» **WHAT YOU HAVE TO DO**
Please copy the lines below, exactly as they are, from the one with "## VH V56→F, R111→K and G112→N" through the one with "We changed VH", and leave out the pictures.
......
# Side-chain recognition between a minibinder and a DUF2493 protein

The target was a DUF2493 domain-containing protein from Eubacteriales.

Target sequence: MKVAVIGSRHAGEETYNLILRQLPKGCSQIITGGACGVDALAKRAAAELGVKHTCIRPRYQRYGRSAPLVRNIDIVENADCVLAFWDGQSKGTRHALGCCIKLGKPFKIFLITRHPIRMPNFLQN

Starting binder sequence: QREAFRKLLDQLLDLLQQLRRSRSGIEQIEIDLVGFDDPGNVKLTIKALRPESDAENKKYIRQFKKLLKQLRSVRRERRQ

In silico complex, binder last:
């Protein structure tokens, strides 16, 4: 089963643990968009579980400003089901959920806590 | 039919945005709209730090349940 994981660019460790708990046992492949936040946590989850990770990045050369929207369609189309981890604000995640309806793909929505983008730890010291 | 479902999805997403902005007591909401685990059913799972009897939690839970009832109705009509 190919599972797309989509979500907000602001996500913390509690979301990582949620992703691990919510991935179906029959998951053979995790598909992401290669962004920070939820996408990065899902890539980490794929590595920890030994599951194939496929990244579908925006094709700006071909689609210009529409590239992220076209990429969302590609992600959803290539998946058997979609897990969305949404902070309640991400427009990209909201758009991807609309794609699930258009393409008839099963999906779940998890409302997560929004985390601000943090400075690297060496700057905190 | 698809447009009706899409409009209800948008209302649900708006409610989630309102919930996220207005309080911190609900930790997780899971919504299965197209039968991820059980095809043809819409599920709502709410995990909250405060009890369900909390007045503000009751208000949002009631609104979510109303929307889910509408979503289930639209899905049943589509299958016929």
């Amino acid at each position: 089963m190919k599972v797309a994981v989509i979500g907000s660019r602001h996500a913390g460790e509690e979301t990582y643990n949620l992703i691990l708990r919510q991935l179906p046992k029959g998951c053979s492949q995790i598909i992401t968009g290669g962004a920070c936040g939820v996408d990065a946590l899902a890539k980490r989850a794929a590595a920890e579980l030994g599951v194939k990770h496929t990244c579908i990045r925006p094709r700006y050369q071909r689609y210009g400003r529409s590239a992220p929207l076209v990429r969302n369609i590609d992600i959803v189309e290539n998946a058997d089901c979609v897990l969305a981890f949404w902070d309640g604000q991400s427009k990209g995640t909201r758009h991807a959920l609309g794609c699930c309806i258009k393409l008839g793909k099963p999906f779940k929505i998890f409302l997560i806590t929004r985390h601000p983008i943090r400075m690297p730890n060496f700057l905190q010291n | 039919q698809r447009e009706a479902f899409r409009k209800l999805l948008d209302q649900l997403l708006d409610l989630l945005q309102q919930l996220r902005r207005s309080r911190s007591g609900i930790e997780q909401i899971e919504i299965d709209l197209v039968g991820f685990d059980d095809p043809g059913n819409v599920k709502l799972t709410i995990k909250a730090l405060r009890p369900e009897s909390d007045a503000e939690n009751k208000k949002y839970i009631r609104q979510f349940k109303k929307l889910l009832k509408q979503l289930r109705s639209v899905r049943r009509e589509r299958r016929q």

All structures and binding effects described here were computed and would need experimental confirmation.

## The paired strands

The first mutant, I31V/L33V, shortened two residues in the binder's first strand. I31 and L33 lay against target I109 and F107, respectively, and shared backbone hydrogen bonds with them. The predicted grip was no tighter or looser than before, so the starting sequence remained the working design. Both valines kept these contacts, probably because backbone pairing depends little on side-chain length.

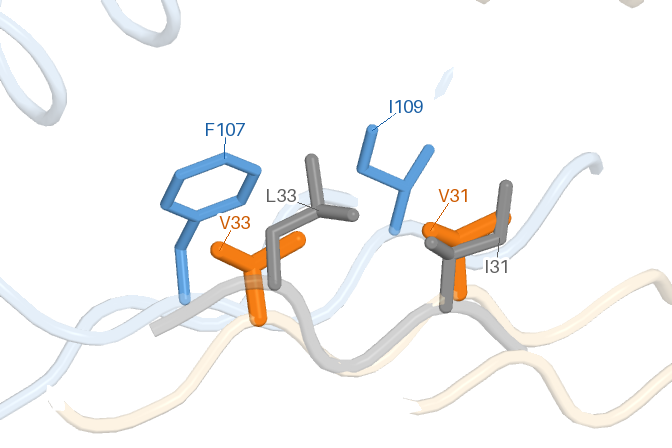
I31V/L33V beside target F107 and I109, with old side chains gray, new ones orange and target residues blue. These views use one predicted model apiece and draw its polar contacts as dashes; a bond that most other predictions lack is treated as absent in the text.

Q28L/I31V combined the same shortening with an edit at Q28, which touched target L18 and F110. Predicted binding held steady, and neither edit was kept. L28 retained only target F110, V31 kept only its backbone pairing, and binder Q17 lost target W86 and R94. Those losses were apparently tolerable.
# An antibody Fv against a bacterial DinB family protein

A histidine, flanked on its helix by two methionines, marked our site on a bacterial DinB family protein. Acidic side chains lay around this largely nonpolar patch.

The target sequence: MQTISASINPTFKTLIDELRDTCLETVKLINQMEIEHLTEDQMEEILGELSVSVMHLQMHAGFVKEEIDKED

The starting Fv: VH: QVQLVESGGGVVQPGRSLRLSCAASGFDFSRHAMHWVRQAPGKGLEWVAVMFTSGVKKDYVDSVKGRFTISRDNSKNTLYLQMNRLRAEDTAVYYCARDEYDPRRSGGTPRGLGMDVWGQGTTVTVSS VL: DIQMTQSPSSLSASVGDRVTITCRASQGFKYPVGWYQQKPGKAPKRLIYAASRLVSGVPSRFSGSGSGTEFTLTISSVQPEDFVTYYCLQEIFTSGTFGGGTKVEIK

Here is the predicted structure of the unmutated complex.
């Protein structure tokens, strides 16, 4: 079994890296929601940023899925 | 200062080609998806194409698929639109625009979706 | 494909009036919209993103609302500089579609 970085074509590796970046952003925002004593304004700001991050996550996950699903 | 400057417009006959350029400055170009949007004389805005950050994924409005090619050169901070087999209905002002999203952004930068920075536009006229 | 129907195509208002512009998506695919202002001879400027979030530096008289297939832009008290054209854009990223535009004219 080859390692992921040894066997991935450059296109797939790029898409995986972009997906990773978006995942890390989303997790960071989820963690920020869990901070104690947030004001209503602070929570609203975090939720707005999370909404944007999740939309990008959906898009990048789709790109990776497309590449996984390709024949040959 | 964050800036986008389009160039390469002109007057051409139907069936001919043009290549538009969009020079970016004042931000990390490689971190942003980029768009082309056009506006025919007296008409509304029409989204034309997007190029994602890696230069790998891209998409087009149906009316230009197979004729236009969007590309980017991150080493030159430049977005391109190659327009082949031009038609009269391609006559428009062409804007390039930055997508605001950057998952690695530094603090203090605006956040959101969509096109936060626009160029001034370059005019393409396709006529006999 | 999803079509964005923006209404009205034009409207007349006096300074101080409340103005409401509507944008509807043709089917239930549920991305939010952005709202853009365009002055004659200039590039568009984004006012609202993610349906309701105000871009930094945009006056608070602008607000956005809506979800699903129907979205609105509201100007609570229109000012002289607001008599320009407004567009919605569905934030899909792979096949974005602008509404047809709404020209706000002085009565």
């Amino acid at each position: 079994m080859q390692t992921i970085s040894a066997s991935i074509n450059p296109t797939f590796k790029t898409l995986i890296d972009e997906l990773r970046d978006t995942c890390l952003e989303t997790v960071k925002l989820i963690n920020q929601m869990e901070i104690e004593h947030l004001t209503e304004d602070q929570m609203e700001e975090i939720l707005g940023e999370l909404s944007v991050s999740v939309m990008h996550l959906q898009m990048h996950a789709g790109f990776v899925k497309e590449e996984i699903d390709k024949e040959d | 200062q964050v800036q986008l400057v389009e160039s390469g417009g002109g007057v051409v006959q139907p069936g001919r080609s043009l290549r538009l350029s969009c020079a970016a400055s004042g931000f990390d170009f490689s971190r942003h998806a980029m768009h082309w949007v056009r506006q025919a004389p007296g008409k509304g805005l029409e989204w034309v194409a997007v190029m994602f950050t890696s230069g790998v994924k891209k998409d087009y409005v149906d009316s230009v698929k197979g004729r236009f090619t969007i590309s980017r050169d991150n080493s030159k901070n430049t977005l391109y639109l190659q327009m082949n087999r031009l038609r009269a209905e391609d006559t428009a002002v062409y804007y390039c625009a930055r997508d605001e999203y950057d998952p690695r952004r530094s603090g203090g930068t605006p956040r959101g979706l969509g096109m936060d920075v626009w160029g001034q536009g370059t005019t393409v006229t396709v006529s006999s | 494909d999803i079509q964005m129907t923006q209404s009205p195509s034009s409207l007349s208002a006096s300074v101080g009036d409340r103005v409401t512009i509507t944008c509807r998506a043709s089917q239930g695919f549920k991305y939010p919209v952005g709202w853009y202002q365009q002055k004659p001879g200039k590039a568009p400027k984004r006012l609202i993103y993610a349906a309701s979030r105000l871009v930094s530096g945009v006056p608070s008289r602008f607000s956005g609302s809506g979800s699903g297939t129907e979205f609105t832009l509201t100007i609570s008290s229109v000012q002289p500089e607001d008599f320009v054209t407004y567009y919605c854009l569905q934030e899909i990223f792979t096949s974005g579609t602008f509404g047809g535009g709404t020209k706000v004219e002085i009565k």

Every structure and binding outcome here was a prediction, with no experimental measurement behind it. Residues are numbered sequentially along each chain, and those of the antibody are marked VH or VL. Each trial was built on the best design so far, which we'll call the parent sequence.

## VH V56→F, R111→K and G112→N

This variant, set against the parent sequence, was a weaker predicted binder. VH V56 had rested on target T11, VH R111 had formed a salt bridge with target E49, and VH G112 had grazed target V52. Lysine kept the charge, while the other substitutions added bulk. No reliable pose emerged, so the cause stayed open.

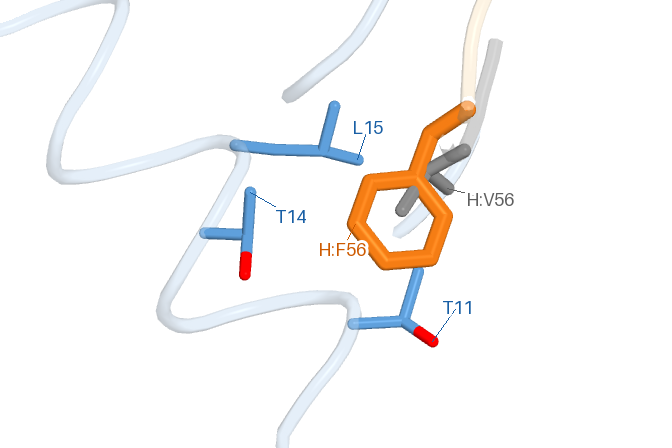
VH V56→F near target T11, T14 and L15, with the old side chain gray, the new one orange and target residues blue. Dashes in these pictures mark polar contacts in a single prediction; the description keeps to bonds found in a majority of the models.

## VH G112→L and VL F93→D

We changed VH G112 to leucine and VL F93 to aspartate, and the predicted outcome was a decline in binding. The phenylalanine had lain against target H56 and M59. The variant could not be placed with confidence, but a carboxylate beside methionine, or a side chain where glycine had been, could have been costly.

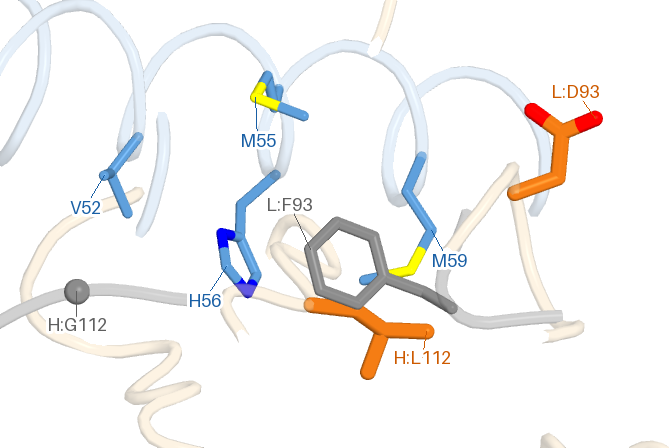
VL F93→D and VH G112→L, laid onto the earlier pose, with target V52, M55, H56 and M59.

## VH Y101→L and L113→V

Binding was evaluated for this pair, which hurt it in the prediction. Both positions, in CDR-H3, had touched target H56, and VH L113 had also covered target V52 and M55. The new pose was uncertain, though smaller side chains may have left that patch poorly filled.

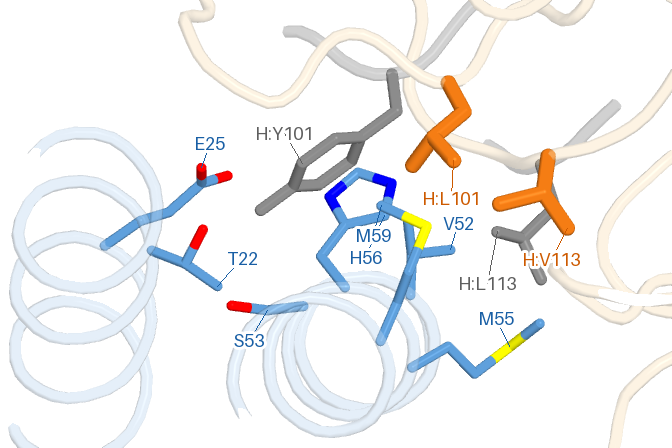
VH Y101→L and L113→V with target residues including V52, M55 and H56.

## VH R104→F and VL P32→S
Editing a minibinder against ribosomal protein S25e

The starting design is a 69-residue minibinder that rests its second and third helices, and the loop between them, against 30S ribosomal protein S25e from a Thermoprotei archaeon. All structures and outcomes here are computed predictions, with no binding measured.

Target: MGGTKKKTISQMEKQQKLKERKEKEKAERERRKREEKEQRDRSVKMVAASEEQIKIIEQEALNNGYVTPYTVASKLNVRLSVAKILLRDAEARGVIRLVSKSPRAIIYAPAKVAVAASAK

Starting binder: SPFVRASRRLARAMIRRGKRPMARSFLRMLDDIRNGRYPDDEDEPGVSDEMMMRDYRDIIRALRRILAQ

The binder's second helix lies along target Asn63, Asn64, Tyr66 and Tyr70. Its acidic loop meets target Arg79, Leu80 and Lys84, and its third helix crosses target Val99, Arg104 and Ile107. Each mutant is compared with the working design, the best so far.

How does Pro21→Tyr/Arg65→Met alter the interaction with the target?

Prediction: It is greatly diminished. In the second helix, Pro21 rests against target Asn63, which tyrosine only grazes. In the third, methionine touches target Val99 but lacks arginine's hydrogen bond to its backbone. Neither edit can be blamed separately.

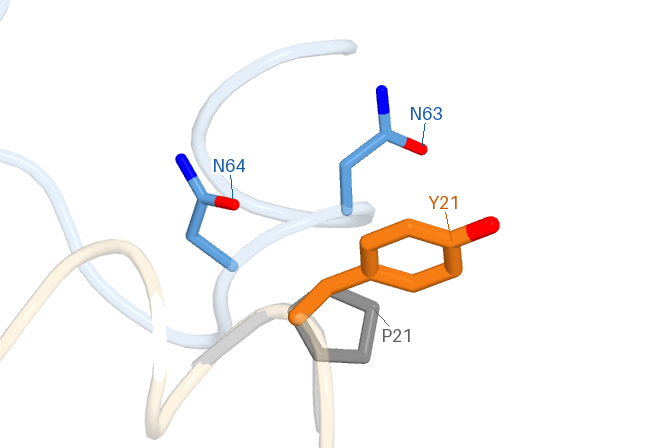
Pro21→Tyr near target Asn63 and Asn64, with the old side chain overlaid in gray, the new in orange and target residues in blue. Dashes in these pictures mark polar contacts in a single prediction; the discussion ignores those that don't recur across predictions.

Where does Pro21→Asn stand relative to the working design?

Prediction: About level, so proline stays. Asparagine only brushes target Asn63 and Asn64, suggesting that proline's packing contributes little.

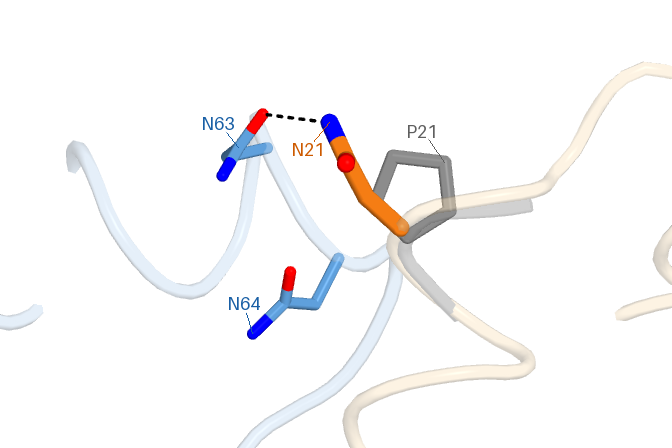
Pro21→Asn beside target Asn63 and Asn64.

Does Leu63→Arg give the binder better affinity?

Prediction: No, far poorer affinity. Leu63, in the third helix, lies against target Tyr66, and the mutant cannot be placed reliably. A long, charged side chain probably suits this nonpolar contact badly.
......
» **RESULT BELOW**
## VH V56→F, R111→K and G112→N

This variant, set against the parent sequence, was a weaker predicted binder. VH V56 had rested on target T11, VH R111 had formed a salt bridge with target E49, and VH G112 had grazed target V52. Lysine kept the charge, while the other substitutions added bulk. No reliable pose emerged, so the cause stayed open.

VH V56→F near target T11, T14 and L15, with the old side chain gray, the new one orange and target residues blue. Dashes in these pictures mark polar contacts in a single prediction; the description keeps to bonds found in a majority of the models.

## VH G112→L and VL F93→D

We changed VH G112 to leucine and VL F93 to aspartate, and the predicted outcome was a decline in binding. The phenylalanine had lain against target H56 and M59. The variant could not be placed with confidence, but a carboxylate beside methionine, or a side chain where glycine had been, could have been costly.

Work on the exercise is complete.